Smith's 2014 publication with Ethan Gruber explored applying linked open data methodologies to create a discipline-specific thesaurus for Greek pottery, integrating existing vocabulary systems, and demonstrating its utility through web-based tools for data analysis and visualization. In the same year, she also provided a multi-faceted approach to teaching death in the classroom within the context of Classical studies, focusing on ancient Greek culture, aiming to address discomfort through contextualization, visual and material evidence, and various teaching techniques. Later, in 2018, she explored the importance of rock-cut votive reliefs in Pisidia, analyzing their modern recovery, permanency in landscape, devotional significance, and cross-regional relevance, highlighting their enduring significance beyond antiquity. In 2020, she authored a book chapter in the book titled The Cambridge Companion to Ancient Athens, wherein she examined the diverse roles and significance of animals in ancient Athenian society, drawing from sources such as texts, inscriptions, archaeology, and visual arts, with a focus on their involvement in everyday life, mythology and religion, as well as performance and competition. Her 2022 work in a volume in honor of Gocha R. Tsetskhladze examined an Athenian black-figure skyphos featuring three Gorgons, analyzing its iconography, audience, cultural context, connection to Perseus, figure poses, potential performance relevance, and its discovery on Berezan. Her more recent work surveyed recent publications (2017–2023) on ancient Greek art, categorizing them by themes and materials, and concludes with observations on prevalent subjects like the body, aesthetics, religion, and intercultural connections.

==Awards and honors==
- 2010 – Award for Excellence in College Teaching, Classical Association of the Middle West and South.

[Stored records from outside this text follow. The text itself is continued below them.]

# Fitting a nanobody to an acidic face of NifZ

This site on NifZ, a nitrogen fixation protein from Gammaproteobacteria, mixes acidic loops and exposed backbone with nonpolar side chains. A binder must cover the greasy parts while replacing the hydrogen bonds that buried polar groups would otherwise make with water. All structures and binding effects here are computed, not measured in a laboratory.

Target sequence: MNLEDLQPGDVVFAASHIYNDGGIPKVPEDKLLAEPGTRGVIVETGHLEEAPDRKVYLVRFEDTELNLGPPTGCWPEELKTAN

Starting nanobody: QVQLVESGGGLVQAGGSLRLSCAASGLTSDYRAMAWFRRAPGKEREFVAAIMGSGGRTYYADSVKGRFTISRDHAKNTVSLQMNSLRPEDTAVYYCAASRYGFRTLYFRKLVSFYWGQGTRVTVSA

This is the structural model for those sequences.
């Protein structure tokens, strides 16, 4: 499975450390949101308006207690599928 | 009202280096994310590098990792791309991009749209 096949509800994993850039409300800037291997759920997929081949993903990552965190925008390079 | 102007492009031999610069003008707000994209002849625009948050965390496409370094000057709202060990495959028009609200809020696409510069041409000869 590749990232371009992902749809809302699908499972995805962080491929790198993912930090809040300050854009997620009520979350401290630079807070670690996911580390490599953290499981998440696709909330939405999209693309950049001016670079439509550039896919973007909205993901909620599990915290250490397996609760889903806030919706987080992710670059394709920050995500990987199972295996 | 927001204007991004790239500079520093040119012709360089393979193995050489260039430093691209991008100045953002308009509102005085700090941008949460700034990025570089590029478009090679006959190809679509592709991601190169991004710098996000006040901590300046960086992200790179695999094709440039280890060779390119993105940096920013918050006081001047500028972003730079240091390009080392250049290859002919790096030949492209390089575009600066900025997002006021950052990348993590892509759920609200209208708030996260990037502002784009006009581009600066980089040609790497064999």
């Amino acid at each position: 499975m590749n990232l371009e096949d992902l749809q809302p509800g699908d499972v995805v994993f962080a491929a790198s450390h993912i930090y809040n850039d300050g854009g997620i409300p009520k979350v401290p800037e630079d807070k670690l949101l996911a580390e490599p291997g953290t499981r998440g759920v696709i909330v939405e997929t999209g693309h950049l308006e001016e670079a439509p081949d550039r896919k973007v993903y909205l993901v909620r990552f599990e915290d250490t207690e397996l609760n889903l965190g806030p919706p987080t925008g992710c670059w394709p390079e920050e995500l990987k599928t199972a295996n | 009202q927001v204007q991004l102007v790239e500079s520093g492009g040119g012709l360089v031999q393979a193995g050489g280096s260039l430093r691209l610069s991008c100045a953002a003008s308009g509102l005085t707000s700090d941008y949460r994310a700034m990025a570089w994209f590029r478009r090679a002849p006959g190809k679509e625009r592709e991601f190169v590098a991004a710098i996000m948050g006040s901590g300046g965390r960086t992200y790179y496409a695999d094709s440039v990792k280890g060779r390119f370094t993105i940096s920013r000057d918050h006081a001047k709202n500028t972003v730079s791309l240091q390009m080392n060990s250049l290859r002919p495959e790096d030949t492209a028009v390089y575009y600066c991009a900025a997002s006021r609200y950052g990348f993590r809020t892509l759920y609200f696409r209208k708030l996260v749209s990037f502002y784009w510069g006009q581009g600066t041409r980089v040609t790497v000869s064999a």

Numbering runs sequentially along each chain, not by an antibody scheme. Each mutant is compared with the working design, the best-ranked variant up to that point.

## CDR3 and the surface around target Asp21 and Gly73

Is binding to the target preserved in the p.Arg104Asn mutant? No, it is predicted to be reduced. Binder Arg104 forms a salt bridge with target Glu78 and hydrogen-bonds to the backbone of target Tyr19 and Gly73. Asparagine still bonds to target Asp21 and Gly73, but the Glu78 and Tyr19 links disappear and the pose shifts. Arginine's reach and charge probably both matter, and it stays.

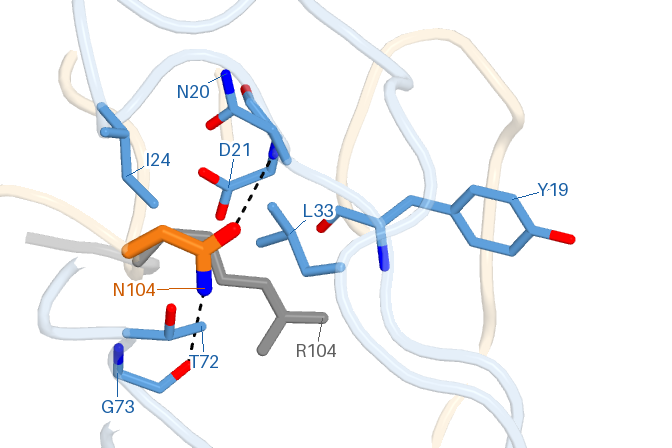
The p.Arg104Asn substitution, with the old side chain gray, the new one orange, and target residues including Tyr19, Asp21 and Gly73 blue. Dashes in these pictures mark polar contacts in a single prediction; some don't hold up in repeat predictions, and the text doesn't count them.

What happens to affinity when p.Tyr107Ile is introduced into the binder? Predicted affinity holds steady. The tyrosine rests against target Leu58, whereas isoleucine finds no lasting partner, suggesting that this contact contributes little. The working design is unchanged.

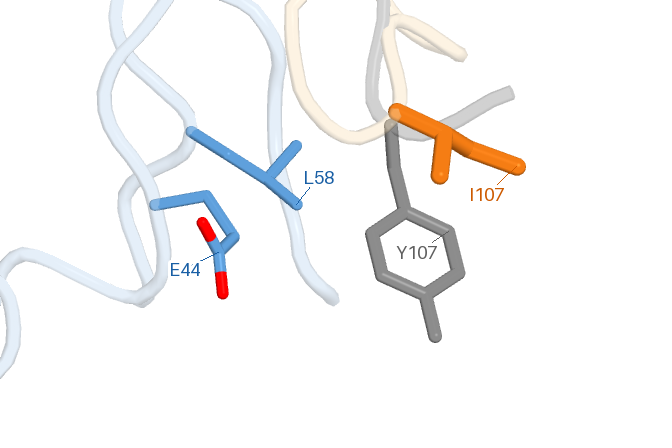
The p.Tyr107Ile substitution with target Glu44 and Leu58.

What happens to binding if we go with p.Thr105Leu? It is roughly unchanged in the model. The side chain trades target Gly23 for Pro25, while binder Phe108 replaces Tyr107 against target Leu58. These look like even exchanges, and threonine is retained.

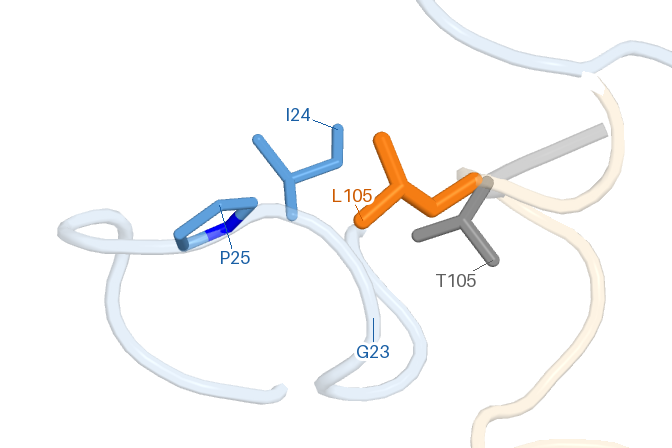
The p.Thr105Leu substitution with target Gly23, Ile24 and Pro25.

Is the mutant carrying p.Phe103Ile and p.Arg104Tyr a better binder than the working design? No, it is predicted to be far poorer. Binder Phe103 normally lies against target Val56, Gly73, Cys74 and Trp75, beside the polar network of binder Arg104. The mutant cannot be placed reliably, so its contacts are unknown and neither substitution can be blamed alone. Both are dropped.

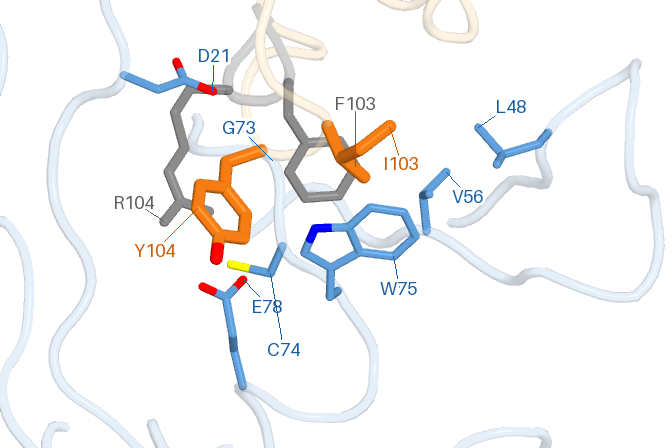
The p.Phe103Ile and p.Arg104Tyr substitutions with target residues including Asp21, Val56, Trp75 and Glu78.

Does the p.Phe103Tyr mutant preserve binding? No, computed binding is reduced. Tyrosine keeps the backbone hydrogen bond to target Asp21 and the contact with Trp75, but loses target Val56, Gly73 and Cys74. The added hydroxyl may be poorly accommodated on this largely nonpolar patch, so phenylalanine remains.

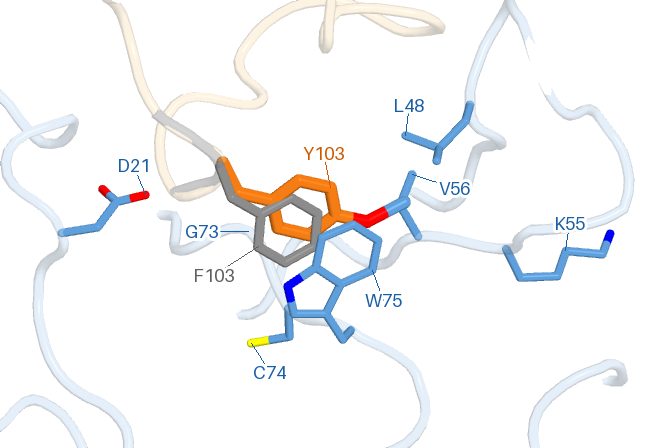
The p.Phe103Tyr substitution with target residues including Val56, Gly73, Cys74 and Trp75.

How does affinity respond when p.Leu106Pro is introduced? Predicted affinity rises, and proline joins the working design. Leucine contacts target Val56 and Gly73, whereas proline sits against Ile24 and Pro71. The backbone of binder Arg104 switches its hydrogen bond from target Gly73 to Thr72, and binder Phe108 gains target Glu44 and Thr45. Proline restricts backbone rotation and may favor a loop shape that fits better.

- 2013–2014 – Student Council Distinguished Teaching Award, University of Virginia.
- 2021 – Z Society Distinguished Faculty Award, University of Virginia, 2021.
- 2022 – Jefferson Scholars Foundation Award for Excellence in Teaching, University of Virginia.

==Bibliography==
===Books===
- Komast Dancers in Archaic Greek Art (2010) ISBN 9780199578658
- A Companion to Greek Art, with D. Plantzos (2012; 2nd edn. 2018) ISBN 9781119266815
- Religion in the Art of Archaic and Classical Greece (2021) ISBN 9780812252811

===Selected articles===
- Smith, T. J. (2009). "East Greek pottery in the collection of the British School at Athens". The Annual of the British School at Athens, 104, 341–360.

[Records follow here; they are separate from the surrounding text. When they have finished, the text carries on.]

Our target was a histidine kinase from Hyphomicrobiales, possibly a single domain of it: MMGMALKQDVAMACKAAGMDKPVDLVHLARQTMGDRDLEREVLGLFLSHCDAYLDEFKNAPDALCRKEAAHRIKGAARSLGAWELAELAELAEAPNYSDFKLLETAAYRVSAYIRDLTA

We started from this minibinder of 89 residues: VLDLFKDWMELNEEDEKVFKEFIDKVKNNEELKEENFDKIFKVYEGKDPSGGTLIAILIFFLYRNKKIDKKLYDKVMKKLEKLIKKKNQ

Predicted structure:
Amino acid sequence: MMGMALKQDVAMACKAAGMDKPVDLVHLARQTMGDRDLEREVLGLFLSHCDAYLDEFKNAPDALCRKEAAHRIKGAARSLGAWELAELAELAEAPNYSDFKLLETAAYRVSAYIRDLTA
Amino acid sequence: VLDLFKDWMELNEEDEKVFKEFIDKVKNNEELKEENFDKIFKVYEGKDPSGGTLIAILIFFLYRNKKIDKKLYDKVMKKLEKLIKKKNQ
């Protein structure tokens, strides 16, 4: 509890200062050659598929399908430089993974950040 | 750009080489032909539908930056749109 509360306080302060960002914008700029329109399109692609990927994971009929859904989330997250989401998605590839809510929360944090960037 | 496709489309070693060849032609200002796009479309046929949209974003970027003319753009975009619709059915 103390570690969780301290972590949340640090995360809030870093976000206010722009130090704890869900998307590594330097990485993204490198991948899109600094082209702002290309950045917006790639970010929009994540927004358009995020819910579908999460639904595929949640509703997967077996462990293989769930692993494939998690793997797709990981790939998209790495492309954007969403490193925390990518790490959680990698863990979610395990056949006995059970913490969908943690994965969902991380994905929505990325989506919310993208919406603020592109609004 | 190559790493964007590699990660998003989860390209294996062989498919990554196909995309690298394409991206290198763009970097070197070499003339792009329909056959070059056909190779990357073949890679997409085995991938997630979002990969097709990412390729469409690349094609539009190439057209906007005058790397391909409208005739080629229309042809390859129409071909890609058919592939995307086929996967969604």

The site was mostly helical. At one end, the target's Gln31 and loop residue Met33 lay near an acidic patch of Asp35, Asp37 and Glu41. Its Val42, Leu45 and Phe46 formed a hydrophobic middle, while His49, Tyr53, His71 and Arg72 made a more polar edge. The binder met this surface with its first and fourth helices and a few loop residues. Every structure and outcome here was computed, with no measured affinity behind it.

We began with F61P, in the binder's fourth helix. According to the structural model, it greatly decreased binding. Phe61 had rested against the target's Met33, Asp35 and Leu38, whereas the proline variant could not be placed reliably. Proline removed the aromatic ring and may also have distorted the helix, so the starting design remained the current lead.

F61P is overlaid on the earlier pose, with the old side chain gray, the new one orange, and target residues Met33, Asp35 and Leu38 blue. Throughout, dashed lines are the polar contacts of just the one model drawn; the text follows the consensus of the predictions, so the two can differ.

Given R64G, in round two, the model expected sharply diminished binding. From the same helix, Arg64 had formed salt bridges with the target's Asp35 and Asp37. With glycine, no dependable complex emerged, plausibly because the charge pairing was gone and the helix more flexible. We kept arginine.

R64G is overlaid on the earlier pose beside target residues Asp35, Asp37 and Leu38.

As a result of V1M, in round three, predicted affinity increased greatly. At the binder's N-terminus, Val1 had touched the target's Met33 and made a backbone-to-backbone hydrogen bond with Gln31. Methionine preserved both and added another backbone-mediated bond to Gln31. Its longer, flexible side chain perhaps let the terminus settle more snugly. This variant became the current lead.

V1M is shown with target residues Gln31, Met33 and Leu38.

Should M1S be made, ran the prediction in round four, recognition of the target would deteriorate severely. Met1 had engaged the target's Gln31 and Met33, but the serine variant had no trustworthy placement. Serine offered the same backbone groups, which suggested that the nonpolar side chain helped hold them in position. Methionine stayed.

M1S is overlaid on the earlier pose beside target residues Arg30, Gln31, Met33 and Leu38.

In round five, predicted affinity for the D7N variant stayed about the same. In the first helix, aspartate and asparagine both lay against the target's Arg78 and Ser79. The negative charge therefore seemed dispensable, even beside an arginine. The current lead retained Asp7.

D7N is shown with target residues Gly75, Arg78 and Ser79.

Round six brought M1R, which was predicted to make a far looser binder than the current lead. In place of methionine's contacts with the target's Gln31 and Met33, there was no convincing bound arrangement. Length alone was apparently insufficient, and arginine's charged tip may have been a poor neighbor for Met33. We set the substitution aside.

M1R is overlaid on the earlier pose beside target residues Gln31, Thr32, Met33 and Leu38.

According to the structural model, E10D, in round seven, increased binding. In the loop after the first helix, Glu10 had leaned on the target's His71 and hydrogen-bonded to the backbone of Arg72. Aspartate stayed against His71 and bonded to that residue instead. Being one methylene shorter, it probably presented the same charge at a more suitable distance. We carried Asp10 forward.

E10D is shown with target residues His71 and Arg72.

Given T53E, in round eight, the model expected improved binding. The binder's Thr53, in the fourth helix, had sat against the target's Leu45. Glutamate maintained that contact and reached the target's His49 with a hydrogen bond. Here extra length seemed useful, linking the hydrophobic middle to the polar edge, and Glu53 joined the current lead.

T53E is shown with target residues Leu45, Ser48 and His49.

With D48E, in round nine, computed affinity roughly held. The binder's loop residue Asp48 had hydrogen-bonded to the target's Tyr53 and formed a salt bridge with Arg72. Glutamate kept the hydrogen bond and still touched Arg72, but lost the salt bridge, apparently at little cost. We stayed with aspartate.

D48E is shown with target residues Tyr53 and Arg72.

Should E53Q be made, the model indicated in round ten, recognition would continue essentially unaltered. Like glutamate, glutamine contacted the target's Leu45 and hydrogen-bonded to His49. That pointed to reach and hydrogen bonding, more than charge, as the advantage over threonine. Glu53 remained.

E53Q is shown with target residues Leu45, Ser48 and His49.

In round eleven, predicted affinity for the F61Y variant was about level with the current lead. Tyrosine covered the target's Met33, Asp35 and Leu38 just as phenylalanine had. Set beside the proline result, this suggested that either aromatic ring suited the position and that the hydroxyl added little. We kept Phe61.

- Smith, T. J. (2011). "Highland gods: Votive reliefs from the Pisidian Survey". Anatolian Studies, 61, 133–150.
- Smith, T. J. (2014). "Myth, cult, and performance: Sir John Soane's Cawdor Vase". Bulletin of the Institute of Classical Studies, 57(1), 96–123.
- Smith, T. J. (2018). "Interaction, cult and memory: Another look at the rock-cut votive reliefs of southwest Anatolia". Colloquium Anatolicum, 17, 119–136.
- Smith, T.J. (202). "Orchesis Kallinikos: Lillian B. Lawler's Greek Dance Legacy”, Classical World 113, 197–222.
- Smith, T. J. (2021). "Bodies in Motion: Dance, Gesture, and Ritual on Greek Vases", Greek and Roman Musical Studies 9, 49–84.